You are unlikely to find this in every student canteen or casual café, but it is one of those dishes that shows how much traditional cuisine values using the whole animal.
Irimshik is a type of cheese or curd, usually made from cow or sheep milk. It can be pale or brownish and is often eaten as a snack or sweet dairy food.
Texture-wise, it can feel a little like firm tofu or crumbly cheese. Taste-wise, I personally find it quite mild. But sweet cheese as dessert? Honestly, there are worse things.
Chak-chak is a desert of Tartar origin, but you will see it across the region.
It is made from small pieces of fried dough coated in honey or syrup, then left to set. It lasts for ages, which makes it ideal for guests, tea tables and “oh no, someone has arrived unexpectedly” moments.
I quite like chak-chak, so I never complain when it appears.
Baursak in Kazakh, boorsok in Kyrgyz, are small pieces of deep-fried dough.
They are not hollow inside, and they are usually served with tea, soup, beshbarmak or as part of a larger spread. Traditionally, they are savoury or plain, but a few places sometimes turn them into desserts.
The last time I went to Kazakhstan, I saw baursak served with Nutella and condensed milk. I was not expecting it to be good, but I actually kind of liked it...
Do not tell my traditionalist friends.
Yes, but you need to be prepared.
If you are vegetarian, you will usually have an easier time than vegans. You can often find salads, bread, potatoes, pumpkin manty, cheese, eggs, soups, Georgian food, Korean salads, Indian restaurants and international cafés, especially in bigger cities.
If you are vegan, it is more complicated because dairy, butter, sour cream and animal fat appear in places you may not expect. You will need to ask questions, learn key food vocabulary in Russian, and be comfortable explaining what you do and do not eat.
Useful phrases include:
Я вегетарианец / Я вегетарианка — I am vegetarian.
Я не ем мясо — I do not eat meat.
Я не ем рыбу — I do not eat fish.
Я не ем молочные продукты — I do not eat dairy products.
Есть ли мясной бульон внутри? — Is there meat broth in this?
Это приготовлено на животном жире? — Is this cooked in animal fat?
If you are going on a Russian year abroad and have dietary requirements, practise these phrases before you leave. They will be just as important as knowing how to buy a SIM card or ask for directions.
Food in Kazakhstan and food in Kyrgyzstan can feel intimidating at first, especially if you have dietary restrictions or if you are not used to eating much meat.
But food is also one of the best ways into the culture.

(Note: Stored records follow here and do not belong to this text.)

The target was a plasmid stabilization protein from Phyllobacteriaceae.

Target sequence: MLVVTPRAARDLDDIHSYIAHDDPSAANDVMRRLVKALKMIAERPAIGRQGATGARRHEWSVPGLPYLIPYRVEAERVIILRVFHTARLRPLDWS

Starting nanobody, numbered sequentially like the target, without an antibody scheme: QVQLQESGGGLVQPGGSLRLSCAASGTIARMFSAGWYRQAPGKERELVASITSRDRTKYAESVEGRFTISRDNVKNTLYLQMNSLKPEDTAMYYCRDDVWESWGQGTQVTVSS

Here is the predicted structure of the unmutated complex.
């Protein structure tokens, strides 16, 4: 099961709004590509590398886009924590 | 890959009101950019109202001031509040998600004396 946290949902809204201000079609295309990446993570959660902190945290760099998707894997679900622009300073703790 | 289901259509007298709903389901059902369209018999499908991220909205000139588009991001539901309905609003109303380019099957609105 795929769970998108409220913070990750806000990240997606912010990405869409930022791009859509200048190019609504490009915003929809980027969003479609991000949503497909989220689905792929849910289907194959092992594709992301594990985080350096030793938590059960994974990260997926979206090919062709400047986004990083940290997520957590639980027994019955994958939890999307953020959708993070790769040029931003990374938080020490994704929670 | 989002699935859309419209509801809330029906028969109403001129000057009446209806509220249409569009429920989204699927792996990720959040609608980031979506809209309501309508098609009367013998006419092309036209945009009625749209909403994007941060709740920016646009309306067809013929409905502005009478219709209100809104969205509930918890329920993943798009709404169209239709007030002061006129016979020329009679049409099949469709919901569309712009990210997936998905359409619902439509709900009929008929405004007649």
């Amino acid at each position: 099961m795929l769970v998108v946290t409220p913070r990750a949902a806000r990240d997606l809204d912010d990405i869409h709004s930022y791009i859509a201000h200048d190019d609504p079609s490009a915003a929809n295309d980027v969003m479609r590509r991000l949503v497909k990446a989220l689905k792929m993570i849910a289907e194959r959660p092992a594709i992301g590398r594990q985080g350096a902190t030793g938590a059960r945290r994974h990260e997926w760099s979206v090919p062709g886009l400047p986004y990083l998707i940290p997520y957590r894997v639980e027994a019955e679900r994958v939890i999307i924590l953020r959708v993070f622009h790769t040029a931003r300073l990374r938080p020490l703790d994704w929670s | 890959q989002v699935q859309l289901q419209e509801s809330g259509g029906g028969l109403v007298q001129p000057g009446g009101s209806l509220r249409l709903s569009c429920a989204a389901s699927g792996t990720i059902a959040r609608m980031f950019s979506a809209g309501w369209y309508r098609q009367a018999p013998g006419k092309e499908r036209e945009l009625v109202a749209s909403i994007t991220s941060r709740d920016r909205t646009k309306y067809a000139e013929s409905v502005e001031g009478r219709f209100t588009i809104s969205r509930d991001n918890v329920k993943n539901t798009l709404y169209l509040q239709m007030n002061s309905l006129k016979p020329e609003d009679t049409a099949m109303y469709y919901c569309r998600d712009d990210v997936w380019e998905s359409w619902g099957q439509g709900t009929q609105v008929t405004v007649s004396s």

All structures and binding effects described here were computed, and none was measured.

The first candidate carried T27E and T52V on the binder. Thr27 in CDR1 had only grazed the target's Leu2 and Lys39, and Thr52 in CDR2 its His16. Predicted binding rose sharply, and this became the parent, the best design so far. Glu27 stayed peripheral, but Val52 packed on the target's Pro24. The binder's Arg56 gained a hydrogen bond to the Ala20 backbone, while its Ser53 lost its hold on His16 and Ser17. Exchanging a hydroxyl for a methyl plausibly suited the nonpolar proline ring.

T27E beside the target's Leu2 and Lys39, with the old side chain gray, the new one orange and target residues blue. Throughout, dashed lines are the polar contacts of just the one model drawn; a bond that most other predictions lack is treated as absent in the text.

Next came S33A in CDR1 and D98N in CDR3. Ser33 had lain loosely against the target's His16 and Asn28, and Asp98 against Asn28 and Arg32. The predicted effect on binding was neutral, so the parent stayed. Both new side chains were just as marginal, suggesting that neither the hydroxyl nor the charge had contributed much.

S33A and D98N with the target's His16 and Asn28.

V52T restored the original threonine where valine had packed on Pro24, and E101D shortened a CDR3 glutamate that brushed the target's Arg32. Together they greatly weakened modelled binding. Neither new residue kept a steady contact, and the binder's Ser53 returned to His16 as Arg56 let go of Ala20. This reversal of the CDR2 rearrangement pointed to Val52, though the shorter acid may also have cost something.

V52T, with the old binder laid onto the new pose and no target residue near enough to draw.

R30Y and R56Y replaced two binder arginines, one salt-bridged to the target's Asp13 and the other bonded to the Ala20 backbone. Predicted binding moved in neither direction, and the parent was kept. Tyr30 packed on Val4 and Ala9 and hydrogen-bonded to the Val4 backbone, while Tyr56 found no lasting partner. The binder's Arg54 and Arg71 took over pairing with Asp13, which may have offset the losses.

If reading this has made your Russian year abroad feel a little more real, be it exciting or intimidating, that is exactly the kind of preparation we work on inside Steppe with Confidence. The programme is not just about memorising more vocabulary. It is about building the practical Russian, cultural understanding and confidence you need for everyday life abroad: ordering food, asking questions, handling awkward moments, and taking part more fully once you arrive. Food is just as much at the heart of this programme as numbers are, so it's definitely something to consider.
You can find out more about the programme through the Steppe with Confidence page, or start with the application page if you would like to see whether it is the right fit.

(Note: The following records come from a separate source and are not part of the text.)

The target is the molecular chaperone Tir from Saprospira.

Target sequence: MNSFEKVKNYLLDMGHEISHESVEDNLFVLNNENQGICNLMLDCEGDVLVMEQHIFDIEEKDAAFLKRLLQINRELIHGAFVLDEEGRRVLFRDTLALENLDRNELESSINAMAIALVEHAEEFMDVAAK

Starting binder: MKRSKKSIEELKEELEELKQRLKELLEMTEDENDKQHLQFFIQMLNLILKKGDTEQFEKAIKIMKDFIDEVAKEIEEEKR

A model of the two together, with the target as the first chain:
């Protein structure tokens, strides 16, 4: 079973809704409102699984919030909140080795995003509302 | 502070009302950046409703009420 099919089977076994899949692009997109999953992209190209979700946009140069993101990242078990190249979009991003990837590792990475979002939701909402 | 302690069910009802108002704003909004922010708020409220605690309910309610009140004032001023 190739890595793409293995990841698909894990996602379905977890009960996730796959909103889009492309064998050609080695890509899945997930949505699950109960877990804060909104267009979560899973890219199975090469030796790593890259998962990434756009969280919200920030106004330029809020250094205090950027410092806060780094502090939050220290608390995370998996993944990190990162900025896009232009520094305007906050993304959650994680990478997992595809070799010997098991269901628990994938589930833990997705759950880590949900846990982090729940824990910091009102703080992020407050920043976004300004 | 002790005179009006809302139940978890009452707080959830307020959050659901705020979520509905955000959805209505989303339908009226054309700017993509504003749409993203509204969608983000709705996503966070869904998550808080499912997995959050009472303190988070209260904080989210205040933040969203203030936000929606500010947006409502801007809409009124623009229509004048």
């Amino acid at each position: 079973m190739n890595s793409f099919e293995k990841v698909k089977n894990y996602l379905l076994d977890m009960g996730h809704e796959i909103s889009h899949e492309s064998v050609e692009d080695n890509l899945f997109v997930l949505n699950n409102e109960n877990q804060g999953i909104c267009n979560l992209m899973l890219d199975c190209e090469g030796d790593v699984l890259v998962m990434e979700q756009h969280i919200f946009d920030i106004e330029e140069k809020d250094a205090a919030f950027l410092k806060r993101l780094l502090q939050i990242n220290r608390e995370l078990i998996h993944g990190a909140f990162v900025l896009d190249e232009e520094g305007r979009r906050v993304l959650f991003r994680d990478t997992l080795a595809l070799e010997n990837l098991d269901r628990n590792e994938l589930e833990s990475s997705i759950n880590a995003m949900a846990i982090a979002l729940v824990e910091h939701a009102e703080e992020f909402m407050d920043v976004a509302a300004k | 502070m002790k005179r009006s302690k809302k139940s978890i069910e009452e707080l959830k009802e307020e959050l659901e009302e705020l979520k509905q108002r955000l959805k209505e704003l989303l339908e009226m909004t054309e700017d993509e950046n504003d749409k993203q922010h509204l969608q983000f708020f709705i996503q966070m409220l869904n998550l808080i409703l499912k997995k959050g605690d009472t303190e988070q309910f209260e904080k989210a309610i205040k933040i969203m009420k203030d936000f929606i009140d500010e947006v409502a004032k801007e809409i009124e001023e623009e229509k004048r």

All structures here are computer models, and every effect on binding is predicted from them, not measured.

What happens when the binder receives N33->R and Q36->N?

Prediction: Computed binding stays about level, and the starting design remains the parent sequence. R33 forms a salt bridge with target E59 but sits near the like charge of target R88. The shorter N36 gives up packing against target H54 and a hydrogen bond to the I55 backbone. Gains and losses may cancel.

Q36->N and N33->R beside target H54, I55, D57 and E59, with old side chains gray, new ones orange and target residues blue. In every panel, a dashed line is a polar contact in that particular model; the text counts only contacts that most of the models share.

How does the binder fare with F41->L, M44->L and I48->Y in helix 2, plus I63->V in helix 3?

Start with beshbarmak, baursak, kuyrdak, manty and plov. These are common dishes and will give you a good introduction to traditional food in Kazakhstan.
Try beshbarmak, kuurdak, paloo or osh, manty, boorsok and kumyz if you are feeling adventurous.
It is possible to be vegetarian, especially in Almaty, Astana and Bishkek, but traditional food is very meat-heavy. Learn key Russian phrases before you go.
Yes, but it requires planning. Bigger cities are becoming more vegan-friendly, but you will need to ask about meat broth, dairy and animal fat.